_Supplied material_.

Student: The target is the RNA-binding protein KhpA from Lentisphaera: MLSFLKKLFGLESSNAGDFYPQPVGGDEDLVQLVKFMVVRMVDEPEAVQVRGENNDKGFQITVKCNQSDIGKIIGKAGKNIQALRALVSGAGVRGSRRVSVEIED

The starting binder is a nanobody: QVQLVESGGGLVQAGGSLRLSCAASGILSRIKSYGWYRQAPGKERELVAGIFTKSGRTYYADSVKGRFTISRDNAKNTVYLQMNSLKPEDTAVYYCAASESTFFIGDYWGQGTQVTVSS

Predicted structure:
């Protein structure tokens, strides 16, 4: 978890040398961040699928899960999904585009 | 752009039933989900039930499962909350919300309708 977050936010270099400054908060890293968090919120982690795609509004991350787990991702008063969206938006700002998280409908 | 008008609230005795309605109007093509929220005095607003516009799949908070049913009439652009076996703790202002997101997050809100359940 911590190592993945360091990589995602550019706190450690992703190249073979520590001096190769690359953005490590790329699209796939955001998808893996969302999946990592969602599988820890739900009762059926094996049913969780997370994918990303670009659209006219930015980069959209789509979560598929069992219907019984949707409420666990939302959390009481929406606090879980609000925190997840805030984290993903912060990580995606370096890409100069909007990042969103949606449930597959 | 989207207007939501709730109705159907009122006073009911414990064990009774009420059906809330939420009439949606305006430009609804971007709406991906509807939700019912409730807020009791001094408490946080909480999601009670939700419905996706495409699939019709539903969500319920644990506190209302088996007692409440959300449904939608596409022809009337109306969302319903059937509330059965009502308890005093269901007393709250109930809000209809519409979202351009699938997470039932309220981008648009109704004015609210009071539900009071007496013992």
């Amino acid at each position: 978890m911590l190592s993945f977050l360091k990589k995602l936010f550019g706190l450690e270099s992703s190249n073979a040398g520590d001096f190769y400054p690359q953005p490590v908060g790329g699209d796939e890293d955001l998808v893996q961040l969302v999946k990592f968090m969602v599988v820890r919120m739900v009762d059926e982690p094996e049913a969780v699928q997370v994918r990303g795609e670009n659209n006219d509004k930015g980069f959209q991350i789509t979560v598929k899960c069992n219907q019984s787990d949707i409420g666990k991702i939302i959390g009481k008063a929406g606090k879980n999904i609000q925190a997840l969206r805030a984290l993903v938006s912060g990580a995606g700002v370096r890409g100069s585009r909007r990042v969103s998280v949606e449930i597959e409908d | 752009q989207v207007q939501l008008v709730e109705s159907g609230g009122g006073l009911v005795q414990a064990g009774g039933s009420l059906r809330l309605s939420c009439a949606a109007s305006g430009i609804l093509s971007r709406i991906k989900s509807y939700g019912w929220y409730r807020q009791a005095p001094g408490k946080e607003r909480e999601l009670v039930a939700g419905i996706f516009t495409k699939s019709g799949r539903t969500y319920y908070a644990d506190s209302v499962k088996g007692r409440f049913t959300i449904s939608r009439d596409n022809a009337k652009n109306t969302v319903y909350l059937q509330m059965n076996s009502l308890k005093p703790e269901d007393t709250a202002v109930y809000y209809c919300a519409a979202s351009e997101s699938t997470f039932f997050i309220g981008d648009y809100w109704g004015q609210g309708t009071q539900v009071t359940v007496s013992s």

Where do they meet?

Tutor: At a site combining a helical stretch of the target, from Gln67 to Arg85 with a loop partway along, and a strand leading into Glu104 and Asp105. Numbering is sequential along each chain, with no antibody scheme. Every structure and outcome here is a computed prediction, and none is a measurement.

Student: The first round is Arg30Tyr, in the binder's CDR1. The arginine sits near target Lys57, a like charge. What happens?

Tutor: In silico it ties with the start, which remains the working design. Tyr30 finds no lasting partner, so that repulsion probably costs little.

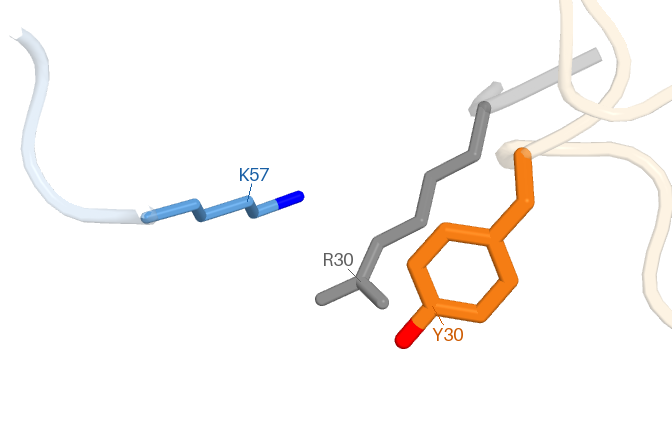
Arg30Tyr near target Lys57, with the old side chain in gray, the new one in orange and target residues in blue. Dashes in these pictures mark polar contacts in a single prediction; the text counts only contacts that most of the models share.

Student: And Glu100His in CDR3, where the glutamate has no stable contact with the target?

_Task to carry out_. All of the lines above must be printed again exactly, and no picture may appear in the copy.

_Output for this task_.
Student: The target is the RNA-binding protein KhpA from Lentisphaera: MLSFLKKLFGLESSNAGDFYPQPVGGDEDLVQLVKFMVVRMVDEPEAVQVRGENNDKGFQITVKCNQSDIGKIIGKAGKNIQALRALVSGAGVRGSRRVSVEIED

The starting binder is a nanobody: QVQLVESGGGLVQAGGSLRLSCAASGILSRIKSYGWYRQAPGKERELVAGIFTKSGRTYYADSVKGRFTISRDNAKNTVYLQMNSLKPEDTAVYYCAASESTFFIGDYWGQGTQVTVSS

Predicted structure:
């Protein structure tokens, strides 16, 4: 978890040398961040699928899960999904585009 | 752009039933989900039930499962909350919300309708 977050936010270099400054908060890293968090919120982690795609509004991350787990991702008063969206938006700002998280409908 | 008008609230005795309605109007093509929220005095607003516009799949908070049913009439652009076996703790202002997101997050809100359940 911590190592993945360091990589995602550019706190450690992703190249073979520590001096190769690359953005490590790329699209796939955001998808893996969302999946990592969602599988820890739900009762059926094996049913969780997370994918990303670009659209006219930015980069959209789509979560598929069992219907019984949707409420666990939302959390009481929406606090879980609000925190997840805030984290993903912060990580995606370096890409100069909007990042969103949606449930597959 | 989207207007939501709730109705159907009122006073009911414990064990009774009420059906809330939420009439949606305006430009609804971007709406991906509807939700019912409730807020009791001094408490946080909480999601009670939700419905996706495409699939019709539903969500319920644990506190209302088996007692409440959300449904939608596409022809009337109306969302319903059937509330059965009502308890005093269901007393709250109930809000209809519409979202351009699938997470039932309220981008648009109704004015609210009071539900009071007496013992």
């Amino acid at each position: 978890m911590l190592s993945f977050l360091k990589k995602l936010f550019g706190l450690e270099s992703s190249n073979a040398g520590d001096f190769y400054p690359q953005p490590v908060g790329g699209d796939e890293d955001l998808v893996q961040l969302v999946k990592f968090m969602v599988v820890r919120m739900v009762d059926e982690p094996e049913a969780v699928q997370v994918r990303g795609e670009n659209n006219d509004k930015g980069f959209q991350i789509t979560v598929k899960c069992n219907q019984s787990d949707i409420g666990k991702i939302i959390g009481k008063a929406g606090k879980n999904i609000q925190a997840l969206r805030a984290l993903v938006s912060g990580a995606g700002v370096r890409g100069s585009r909007r990042v969103s998280v949606e449930i597959e409908d | 752009q989207v207007q939501l008008v709730e109705s159907g609230g009122g006073l009911v005795q414990a064990g009774g039933s009420l059906r809330l309605s939420c009439a949606a109007s305006g430009i609804l093509s971007r709406i991906k989900s509807y939700g019912w929220y409730r807020q009791a005095p001094g408490k946080e607003r909480e999601l009670v039930a939700g419905i996706f516009t495409k699939s019709g799949r539903t969500y319920y908070a644990d506190s209302v499962k088996g007692r409440f049913t959300i449904s939608r009439d596409n022809a009337k652009n109306t969302v319903y909350l059937q509330m059965n076996s009502l308890k005093p703790e269901d007393t709250a202002v109930y809000y209809c919300a519409a979202s351009e997101s699938t997470f039932f997050i309220g981008d648009y809100w109704g004015q609210g309708t009071q539900v009071t359940v007496s013992s």

Where do they meet?

Tutor: At a site combining a helical stretch of the target, from Gln67 to Arg85 with a loop partway along, and a strand leading into Glu104 and Asp105. Numbering is sequential along each chain, with no antibody scheme. Every structure and outcome here is a computed prediction, and none is a measurement.

Student: The first round is Arg30Tyr, in the binder's CDR1. The arginine sits near target Lys57, a like charge. What happens?

Tutor: In silico it ties with the start, which remains the working design. Tyr30 finds no lasting partner, so that repulsion probably costs little.

Arg30Tyr near target Lys57, with the old side chain in gray, the new one in orange and target residues in blue. Dashes in these pictures mark polar contacts in a single prediction; the text counts only contacts that most of the models share.

Student: And Glu100His in CDR3, where the glutamate has no stable contact with the target?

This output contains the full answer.